**The input:**
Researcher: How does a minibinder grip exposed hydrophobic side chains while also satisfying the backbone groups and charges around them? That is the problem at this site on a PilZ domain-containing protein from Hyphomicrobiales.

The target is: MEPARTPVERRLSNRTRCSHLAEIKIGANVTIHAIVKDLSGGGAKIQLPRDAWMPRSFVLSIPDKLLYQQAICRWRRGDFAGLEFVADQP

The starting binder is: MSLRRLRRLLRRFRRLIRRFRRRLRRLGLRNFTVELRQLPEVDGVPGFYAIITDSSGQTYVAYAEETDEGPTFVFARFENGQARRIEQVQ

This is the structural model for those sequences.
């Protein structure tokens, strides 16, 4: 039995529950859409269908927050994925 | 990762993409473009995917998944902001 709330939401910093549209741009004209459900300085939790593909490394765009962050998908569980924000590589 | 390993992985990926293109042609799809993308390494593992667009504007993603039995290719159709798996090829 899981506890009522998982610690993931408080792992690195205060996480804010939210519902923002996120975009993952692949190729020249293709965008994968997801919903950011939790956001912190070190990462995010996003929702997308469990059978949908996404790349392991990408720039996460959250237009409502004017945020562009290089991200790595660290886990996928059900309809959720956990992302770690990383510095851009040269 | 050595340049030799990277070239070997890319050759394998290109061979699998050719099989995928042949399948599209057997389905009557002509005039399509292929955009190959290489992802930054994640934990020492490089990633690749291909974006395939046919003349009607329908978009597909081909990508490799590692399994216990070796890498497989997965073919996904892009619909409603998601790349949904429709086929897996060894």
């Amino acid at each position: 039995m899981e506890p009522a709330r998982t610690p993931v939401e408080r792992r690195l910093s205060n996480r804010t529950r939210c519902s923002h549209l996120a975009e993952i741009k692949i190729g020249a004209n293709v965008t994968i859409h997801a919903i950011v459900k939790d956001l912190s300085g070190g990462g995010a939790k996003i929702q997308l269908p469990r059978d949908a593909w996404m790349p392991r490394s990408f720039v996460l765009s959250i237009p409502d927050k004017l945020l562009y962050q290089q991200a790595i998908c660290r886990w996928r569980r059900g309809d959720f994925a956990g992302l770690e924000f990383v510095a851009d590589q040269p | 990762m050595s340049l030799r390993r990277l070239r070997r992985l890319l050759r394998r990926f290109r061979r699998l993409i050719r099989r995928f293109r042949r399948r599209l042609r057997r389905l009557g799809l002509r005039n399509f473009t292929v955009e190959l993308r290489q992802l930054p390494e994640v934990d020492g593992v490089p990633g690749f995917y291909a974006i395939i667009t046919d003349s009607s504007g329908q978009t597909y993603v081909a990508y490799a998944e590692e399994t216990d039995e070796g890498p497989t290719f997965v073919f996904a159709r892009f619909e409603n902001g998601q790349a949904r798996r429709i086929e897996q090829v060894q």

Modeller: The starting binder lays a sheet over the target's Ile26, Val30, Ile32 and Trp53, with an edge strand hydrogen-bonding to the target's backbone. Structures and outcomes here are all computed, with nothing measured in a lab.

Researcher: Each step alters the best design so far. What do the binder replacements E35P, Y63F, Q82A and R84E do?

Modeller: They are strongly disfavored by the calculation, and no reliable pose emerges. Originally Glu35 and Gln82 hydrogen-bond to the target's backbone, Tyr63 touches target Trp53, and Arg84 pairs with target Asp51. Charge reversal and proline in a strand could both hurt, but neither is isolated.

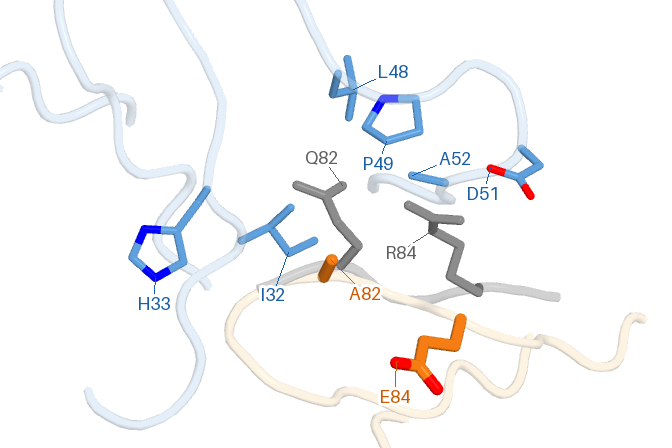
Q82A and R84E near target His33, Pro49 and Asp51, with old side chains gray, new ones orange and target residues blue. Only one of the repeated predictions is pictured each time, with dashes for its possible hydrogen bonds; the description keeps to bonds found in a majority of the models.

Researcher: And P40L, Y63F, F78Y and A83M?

**Exercise description:** Only the lines of the data holding the string "target" are wanted; copy each of them.

**Result below:**
The target is: MEPARTPVERRLSNRTRCSHLAEIKIGANVTIHAIVKDLSGGGAKIQLPRDAWMPRSFVLSIPDKLLYQQAICRWRRGDFAGLEFVADQP
Modeller: The starting binder lays a sheet over the target's Ile26, Val30, Ile32 and Trp53, with an edge strand hydrogen-bonding to the target's backbone. Structures and outcomes here are all computed, with nothing measured in a lab.
Modeller: They are strongly disfavored by the calculation, and no reliable pose emerges. Originally Glu35 and Gln82 hydrogen-bond to the target's backbone, Tyr63 touches target Trp53, and Arg84 pairs with target Asp51. Charge reversal and proline in a strand could both hurt, but neither is isolated.
Q82A and R84E near target His33, Pro49 and Asp51, with old side chains gray, new ones orange and target residues blue. Only one of the repeated predictions is pictured each time, with dashes for its possible hydrogen bonds; the description keeps to bonds found in a majority of the models.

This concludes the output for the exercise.